[INPUT MATERIAL — start]

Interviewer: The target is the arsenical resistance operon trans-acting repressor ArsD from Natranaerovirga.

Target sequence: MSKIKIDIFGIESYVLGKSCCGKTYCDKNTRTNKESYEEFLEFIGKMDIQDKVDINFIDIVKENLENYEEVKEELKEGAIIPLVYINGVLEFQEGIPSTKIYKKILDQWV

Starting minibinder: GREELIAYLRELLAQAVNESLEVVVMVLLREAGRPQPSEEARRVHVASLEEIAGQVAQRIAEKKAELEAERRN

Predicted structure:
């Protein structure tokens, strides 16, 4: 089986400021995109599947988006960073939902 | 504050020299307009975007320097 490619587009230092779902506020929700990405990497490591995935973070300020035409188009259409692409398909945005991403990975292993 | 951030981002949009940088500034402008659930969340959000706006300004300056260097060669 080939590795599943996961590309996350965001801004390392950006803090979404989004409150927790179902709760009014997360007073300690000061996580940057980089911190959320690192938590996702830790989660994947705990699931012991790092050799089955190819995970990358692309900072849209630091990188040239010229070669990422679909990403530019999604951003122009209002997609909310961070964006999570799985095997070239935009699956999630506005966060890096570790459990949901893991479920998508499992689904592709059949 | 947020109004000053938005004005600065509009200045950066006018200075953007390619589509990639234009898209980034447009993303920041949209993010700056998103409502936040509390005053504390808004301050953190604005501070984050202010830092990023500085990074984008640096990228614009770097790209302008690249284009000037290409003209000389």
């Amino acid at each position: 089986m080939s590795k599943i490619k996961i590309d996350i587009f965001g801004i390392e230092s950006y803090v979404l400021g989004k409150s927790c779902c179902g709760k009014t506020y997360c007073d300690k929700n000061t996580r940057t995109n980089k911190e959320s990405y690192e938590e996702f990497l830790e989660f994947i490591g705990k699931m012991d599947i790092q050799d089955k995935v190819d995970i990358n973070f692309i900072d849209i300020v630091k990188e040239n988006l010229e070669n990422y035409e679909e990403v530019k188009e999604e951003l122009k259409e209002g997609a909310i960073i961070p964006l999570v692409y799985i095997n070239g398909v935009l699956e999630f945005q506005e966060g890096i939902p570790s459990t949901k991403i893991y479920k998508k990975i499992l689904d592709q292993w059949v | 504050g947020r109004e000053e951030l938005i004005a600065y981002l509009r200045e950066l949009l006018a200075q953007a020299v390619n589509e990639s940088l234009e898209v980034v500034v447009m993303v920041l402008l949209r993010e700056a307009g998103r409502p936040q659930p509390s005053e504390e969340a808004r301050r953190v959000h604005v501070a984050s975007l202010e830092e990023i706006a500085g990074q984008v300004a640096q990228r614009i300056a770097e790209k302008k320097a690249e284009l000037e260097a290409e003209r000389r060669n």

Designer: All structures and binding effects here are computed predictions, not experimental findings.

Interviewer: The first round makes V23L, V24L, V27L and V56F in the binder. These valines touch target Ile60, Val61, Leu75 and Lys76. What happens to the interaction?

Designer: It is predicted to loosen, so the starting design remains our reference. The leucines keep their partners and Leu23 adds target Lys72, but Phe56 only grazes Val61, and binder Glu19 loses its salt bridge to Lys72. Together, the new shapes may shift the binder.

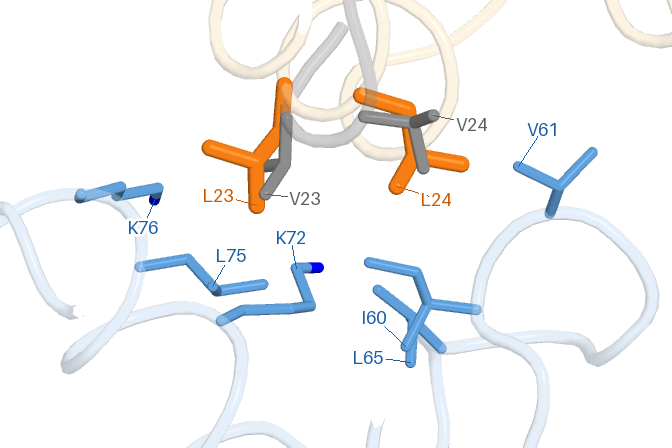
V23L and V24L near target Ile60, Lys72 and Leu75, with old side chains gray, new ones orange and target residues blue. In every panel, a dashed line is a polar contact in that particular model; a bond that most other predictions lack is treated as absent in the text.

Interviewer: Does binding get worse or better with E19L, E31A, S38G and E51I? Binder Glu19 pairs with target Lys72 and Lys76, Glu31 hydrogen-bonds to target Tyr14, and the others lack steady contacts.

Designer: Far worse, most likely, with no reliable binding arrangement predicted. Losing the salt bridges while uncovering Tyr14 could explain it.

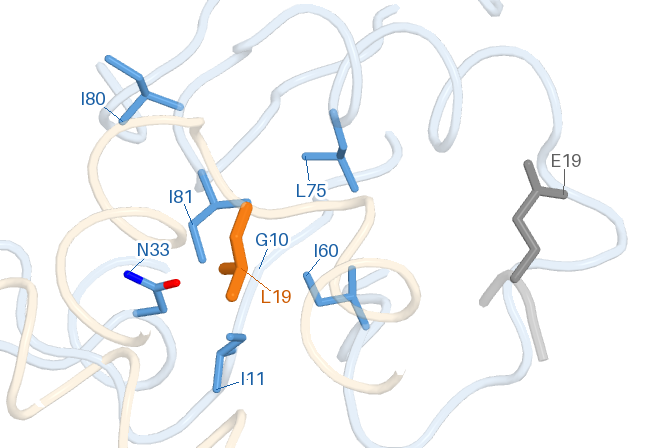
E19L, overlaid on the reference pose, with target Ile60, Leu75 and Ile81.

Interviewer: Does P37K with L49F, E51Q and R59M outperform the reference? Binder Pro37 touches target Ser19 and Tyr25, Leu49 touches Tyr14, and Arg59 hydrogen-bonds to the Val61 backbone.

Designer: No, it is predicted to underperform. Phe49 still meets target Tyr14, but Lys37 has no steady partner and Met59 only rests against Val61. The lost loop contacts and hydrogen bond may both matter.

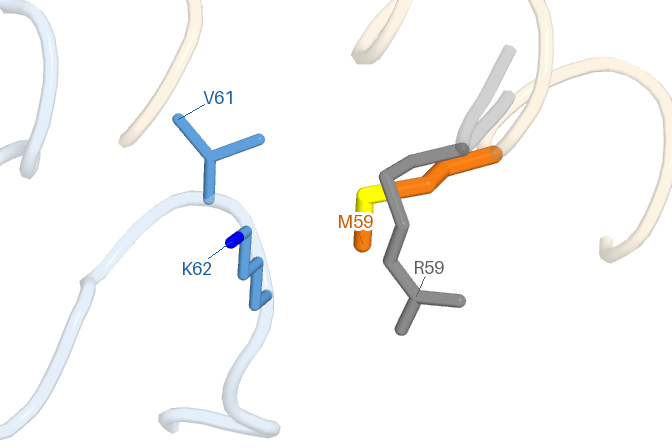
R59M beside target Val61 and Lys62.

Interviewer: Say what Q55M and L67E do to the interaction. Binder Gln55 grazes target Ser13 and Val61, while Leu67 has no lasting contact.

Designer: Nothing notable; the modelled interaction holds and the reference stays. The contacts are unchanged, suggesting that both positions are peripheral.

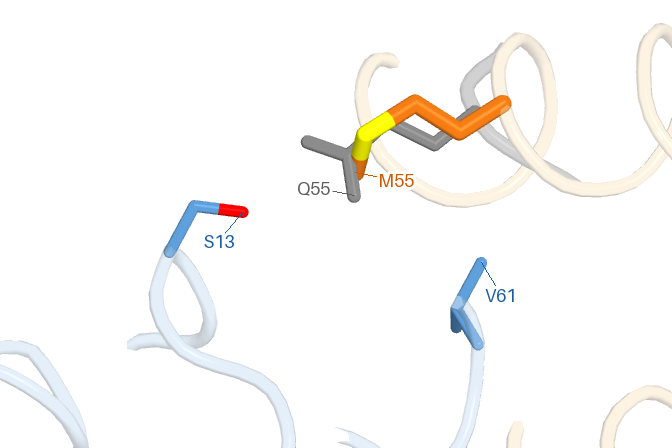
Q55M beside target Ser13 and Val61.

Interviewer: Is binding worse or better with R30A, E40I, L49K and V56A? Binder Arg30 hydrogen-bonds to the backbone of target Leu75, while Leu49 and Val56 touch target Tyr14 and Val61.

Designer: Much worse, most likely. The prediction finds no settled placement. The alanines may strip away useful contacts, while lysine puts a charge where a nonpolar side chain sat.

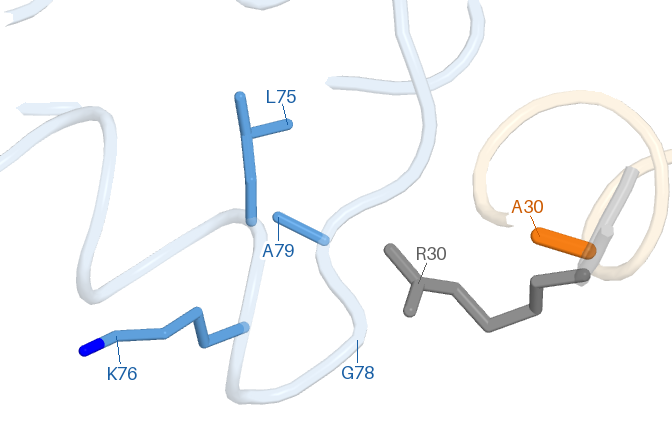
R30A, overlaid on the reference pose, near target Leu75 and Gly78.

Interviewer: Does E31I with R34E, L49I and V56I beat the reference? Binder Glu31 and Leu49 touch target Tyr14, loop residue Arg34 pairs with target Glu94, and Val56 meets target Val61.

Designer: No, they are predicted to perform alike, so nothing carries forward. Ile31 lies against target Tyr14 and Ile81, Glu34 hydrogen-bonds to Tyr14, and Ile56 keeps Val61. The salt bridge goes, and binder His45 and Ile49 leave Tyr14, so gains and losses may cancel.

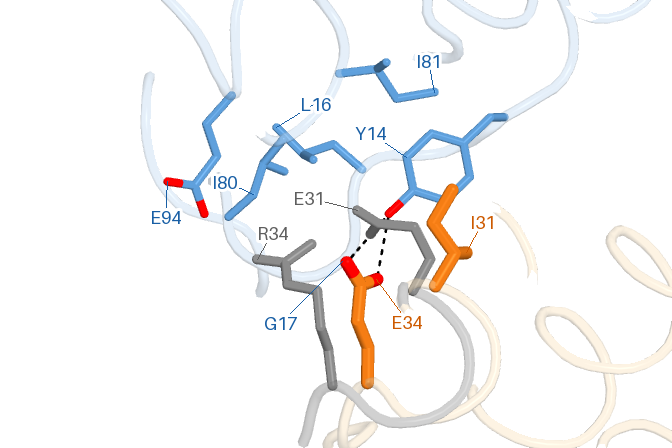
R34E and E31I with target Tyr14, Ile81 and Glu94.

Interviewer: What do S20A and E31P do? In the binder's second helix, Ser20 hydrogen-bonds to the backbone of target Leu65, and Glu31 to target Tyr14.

[INPUT MATERIAL — finish]
[INPUT MATERIAL — start]

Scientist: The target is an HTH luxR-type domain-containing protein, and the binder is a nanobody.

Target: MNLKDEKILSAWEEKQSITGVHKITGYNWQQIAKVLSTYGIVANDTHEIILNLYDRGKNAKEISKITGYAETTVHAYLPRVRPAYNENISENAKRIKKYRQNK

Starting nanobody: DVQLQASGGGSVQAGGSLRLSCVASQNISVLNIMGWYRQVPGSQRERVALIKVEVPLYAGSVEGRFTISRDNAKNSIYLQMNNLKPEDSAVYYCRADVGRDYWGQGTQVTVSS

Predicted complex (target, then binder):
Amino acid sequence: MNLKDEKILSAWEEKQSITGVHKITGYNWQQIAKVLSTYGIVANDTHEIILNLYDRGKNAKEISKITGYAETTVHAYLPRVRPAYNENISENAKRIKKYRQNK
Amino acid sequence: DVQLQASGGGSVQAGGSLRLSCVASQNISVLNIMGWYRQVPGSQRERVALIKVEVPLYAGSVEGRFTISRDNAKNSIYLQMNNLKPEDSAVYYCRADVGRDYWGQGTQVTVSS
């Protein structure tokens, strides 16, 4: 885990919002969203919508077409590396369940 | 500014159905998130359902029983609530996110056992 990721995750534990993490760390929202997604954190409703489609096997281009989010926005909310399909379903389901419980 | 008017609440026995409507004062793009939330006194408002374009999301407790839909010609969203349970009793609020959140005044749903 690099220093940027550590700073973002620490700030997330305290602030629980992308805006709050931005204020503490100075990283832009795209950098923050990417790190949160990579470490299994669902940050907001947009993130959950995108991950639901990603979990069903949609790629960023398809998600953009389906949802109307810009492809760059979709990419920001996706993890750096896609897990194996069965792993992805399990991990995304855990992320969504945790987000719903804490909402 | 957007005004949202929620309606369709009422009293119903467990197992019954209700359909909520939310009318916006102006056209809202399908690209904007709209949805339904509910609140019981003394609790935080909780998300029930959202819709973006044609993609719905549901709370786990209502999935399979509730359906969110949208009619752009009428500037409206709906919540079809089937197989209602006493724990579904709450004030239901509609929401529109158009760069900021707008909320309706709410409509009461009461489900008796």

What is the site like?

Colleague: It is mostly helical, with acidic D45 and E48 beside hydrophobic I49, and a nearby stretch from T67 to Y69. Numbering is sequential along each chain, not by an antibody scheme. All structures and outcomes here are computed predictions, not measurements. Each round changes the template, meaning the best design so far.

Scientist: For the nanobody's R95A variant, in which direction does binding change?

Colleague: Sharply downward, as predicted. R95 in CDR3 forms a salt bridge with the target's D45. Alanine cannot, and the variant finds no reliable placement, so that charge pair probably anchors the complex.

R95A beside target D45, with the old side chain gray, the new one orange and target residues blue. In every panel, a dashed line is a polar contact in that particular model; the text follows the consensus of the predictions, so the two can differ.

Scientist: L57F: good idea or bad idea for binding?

[INPUT MATERIAL — finish]

-- ACTION ITEM --
"V23L and V24L" marks the first line to copy, and "Interviewer: Does E31I" marks the last. Repeat that stretch above exactly, with no pictures.

-- RESPONSE --
V23L and V24L near target Ile60, Lys72 and Leu75, with old side chains gray, new ones orange and target residues blue. In every panel, a dashed line is a polar contact in that particular model; a bond that most other predictions lack is treated as absent in the text.

Interviewer: Does binding get worse or better with E19L, E31A, S38G and E51I? Binder Glu19 pairs with target Lys72 and Lys76, Glu31 hydrogen-bonds to target Tyr14, and the others lack steady contacts.

Designer: Far worse, most likely, with no reliable binding arrangement predicted. Losing the salt bridges while uncovering Tyr14 could explain it.

E19L, overlaid on the reference pose, with target Ile60, Leu75 and Ile81.

Interviewer: Does P37K with L49F, E51Q and R59M outperform the reference? Binder Pro37 touches target Ser19 and Tyr25, Leu49 touches Tyr14, and Arg59 hydrogen-bonds to the Val61 backbone.

Designer: No, it is predicted to underperform. Phe49 still meets target Tyr14, but Lys37 has no steady partner and Met59 only rests against Val61. The lost loop contacts and hydrogen bond may both matter.

R59M beside target Val61 and Lys62.

Interviewer: Say what Q55M and L67E do to the interaction. Binder Gln55 grazes target Ser13 and Val61, while Leu67 has no lasting contact.

Designer: Nothing notable; the modelled interaction holds and the reference stays. The contacts are unchanged, suggesting that both positions are peripheral.

Q55M beside target Ser13 and Val61.

Interviewer: Is binding worse or better with R30A, E40I, L49K and V56A? Binder Arg30 hydrogen-bonds to the backbone of target Leu75, while Leu49 and Val56 touch target Tyr14 and Val61.

Designer: Much worse, most likely. The prediction finds no settled placement. The alanines may strip away useful contacts, while lysine puts a charge where a nonpolar side chain sat.

R30A, overlaid on the reference pose, near target Leu75 and Gly78.

Interviewer: Does E31I with R34E, L49I and V56I beat the reference? Binder Glu31 and Leu49 touch target Tyr14, loop residue Arg34 pairs with target Glu94, and Val56 meets target Val61.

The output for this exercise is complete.